Maxillofacial Surgeon, Hospital Universitario Virgen de las nieves, Carretera de Jaen s/n, Hospital de Rehabilitacion y traumatología, 18013 Granada, Spain.
J Stomatol Oral Maxillofac Surg. 2018 Sep;119(4):284-287. doi: 10.1016/j.jormas.2018.06.006. Epub 2018 Jun 27.
The reconstruction of oral defects after oncological surgery is not an easy task for head and neck surgeons. The main aim of this work is to evaluate the functionality, viability and safety of submental flap for oral reconstruction.
We analyzed the records of patients diagnosed with oral and oropharyngeal SCC and reconstructed with the use of submental flap in Virgen de las Nieves University Hospital of Granada (Spain) from 2014 and 2015. Nine patients were found. Specific features such as age, sites of occurrence, sex distribution, T stage at diagnosis, nodal involvement, functionality of reconstruction and local and regional failure were determined.

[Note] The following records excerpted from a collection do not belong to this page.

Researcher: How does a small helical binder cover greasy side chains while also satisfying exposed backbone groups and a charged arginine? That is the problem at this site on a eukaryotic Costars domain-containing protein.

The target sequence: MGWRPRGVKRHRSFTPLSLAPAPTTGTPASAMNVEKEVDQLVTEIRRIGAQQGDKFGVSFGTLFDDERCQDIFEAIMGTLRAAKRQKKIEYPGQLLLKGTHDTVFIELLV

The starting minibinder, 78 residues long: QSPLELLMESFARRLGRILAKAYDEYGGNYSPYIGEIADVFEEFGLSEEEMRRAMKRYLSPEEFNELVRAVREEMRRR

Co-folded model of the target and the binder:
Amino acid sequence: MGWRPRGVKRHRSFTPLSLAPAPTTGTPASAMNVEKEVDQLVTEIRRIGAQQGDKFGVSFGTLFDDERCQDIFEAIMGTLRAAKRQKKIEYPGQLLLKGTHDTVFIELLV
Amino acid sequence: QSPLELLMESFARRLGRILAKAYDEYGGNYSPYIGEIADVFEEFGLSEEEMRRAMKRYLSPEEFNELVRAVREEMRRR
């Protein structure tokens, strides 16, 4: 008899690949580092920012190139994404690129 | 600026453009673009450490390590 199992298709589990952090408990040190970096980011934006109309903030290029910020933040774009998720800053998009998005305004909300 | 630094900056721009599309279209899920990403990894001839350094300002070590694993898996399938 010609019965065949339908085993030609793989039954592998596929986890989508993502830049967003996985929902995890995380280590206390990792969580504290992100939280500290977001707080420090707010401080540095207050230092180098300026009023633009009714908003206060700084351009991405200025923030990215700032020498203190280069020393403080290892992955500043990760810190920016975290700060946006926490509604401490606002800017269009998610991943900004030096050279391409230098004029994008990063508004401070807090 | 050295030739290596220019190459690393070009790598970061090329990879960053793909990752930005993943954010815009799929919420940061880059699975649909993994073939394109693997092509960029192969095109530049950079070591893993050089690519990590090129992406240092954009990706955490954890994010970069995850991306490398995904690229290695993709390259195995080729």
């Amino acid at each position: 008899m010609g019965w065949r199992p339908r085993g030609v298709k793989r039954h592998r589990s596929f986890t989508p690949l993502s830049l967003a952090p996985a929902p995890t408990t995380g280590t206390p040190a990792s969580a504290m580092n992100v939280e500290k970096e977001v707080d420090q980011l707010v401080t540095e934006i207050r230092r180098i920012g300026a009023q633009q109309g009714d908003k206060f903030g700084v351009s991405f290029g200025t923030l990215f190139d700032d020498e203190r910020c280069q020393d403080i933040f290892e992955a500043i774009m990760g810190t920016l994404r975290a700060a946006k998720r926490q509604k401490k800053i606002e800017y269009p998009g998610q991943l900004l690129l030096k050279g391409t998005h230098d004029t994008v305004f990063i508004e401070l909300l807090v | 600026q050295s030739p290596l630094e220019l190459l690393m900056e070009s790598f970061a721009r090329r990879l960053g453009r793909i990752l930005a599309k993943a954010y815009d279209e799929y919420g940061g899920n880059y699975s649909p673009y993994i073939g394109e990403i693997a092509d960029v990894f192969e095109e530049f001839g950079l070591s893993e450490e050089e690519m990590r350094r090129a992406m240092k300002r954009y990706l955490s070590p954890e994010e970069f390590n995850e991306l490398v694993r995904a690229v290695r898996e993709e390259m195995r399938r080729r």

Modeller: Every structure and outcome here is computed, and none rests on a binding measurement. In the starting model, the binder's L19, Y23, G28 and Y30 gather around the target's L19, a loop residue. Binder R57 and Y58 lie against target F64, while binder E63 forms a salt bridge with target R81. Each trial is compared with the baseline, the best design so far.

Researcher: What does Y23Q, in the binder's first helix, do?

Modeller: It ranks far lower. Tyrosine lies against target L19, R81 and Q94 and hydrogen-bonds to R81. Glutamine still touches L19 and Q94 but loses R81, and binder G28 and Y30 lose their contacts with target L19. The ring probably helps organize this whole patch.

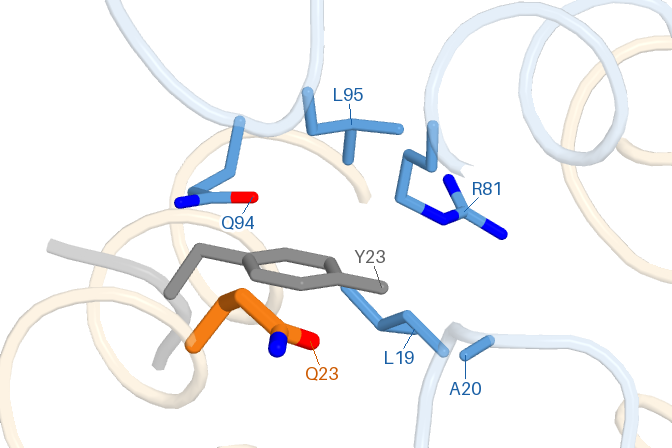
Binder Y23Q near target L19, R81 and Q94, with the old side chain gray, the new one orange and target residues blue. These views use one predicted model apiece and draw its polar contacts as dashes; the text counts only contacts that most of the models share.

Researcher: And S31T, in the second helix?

The male/female ratio was 8:1. The average age of the patients was 59.6 years (range: 42-75). Tumor locations were base of the tongue (n2), lateral edge of the tongue (n4), floor of the mouth (n2) and buccal mucosa (n1). Six tumors were classified as a T2 tumor and 3 as T3. No major complications were evidenced during the immediate postoperative period. Moreover, all patients showed excellent tissue coverage with acceptable aesthetic and functional outcomes. However, 1 patient showed partial epithelial loss of the skin paleta. Finally, the recurrence rate of disease was 44,4%. Four of 9 patients experienced a local (1/9) or cervical relapse (3/9).

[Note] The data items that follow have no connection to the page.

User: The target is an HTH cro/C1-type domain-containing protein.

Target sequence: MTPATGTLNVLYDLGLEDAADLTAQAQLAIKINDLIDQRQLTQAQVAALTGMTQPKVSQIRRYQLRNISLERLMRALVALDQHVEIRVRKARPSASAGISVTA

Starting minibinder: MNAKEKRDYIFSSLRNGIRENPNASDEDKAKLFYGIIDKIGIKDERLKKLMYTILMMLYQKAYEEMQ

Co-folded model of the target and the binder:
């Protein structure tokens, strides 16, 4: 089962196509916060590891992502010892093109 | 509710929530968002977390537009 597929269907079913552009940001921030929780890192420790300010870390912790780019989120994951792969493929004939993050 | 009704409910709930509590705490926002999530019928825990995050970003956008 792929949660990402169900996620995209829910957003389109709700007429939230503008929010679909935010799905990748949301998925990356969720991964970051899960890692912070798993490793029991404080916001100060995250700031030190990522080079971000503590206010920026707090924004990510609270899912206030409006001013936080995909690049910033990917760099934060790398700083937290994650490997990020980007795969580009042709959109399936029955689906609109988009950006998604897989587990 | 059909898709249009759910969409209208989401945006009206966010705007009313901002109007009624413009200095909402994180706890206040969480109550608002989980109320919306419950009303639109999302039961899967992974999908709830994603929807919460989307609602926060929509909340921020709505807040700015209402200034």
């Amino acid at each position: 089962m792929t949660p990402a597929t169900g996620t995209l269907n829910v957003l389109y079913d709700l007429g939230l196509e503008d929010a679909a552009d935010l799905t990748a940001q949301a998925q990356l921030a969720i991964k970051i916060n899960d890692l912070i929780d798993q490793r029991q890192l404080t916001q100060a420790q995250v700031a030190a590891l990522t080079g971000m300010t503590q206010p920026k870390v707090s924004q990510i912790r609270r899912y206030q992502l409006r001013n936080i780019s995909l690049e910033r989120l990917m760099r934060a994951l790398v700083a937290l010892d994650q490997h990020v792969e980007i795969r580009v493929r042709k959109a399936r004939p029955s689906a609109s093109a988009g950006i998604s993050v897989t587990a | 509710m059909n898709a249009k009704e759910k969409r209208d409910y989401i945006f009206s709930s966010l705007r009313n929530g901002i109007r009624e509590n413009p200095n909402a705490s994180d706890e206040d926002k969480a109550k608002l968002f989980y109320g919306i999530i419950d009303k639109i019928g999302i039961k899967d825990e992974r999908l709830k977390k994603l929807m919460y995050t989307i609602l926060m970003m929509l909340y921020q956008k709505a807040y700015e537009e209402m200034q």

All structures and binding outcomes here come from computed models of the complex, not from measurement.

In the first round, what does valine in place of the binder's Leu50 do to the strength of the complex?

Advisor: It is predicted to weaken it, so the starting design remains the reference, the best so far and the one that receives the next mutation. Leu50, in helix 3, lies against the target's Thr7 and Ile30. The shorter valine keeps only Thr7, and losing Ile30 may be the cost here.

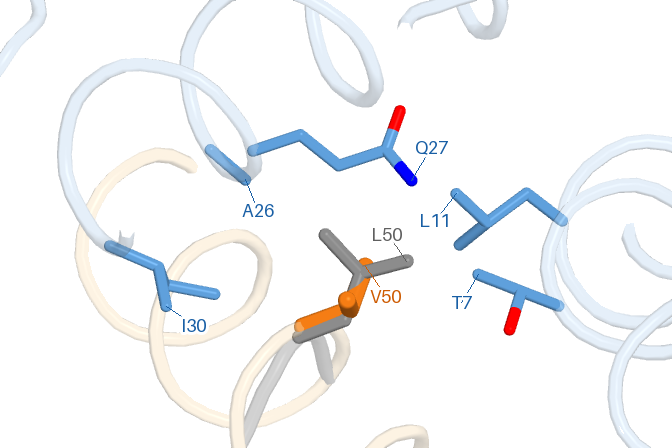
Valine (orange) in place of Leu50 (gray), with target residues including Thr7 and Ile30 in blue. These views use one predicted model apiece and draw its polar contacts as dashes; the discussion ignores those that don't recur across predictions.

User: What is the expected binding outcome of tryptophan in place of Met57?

Submental flap might offer great aesthetic and functional results in oral reconstruction. However, the recurrence rate of disease was too high in our sample. From our point of view, submental flap should be carefully indicated in oncological reconstruction, especially in case of suspicion of lymph node involvement at level Ib.
对于头颈部外科医生来说,修复口腔肿瘤手术后的缺损并非易事。本研究的主要目的是评估颏下皮瓣在口腔重建中的功能、存活率和安全性。
我们分析了 2014 年至 2015 年期间在西班牙格拉纳达 Virgen de las Nieves 大学医院使用颏下皮瓣进行口腔和口咽鳞状细胞癌重建的患者记录。共发现 9 例患者。确定了患者的年龄、发生部位、性别分布、诊断时的 T 分期、淋巴结受累情况、重建功能以及局部和区域失败等具体特征。
男女比例为 8:1。患者平均年龄为 59.6 岁(范围:42-75 岁)。肿瘤部位为舌根(n2)、舌侧缘(n4)、口底(n2)和颊黏膜(n1)。6 例肿瘤分类为 T2 期,3 例为 T3 期。术后即刻无明显并发症。此外,所有患者均表现出极好的组织覆盖,具有可接受的美学和功能效果。然而,1 例患者出现皮瓣部分上皮脱落。最终,疾病复发率为 44.4%。9 例患者中有 4 例(1/9)发生局部复发(1/9)或颈部复发(3/9)。
颏下皮瓣在口腔重建中可能提供极好的美学和功能效果。然而,我们的样本中疾病的复发率过高。在我们看来,颏下皮瓣在肿瘤重建中应慎重选择,尤其是在怀疑 Ib 水平有淋巴结受累的情况下。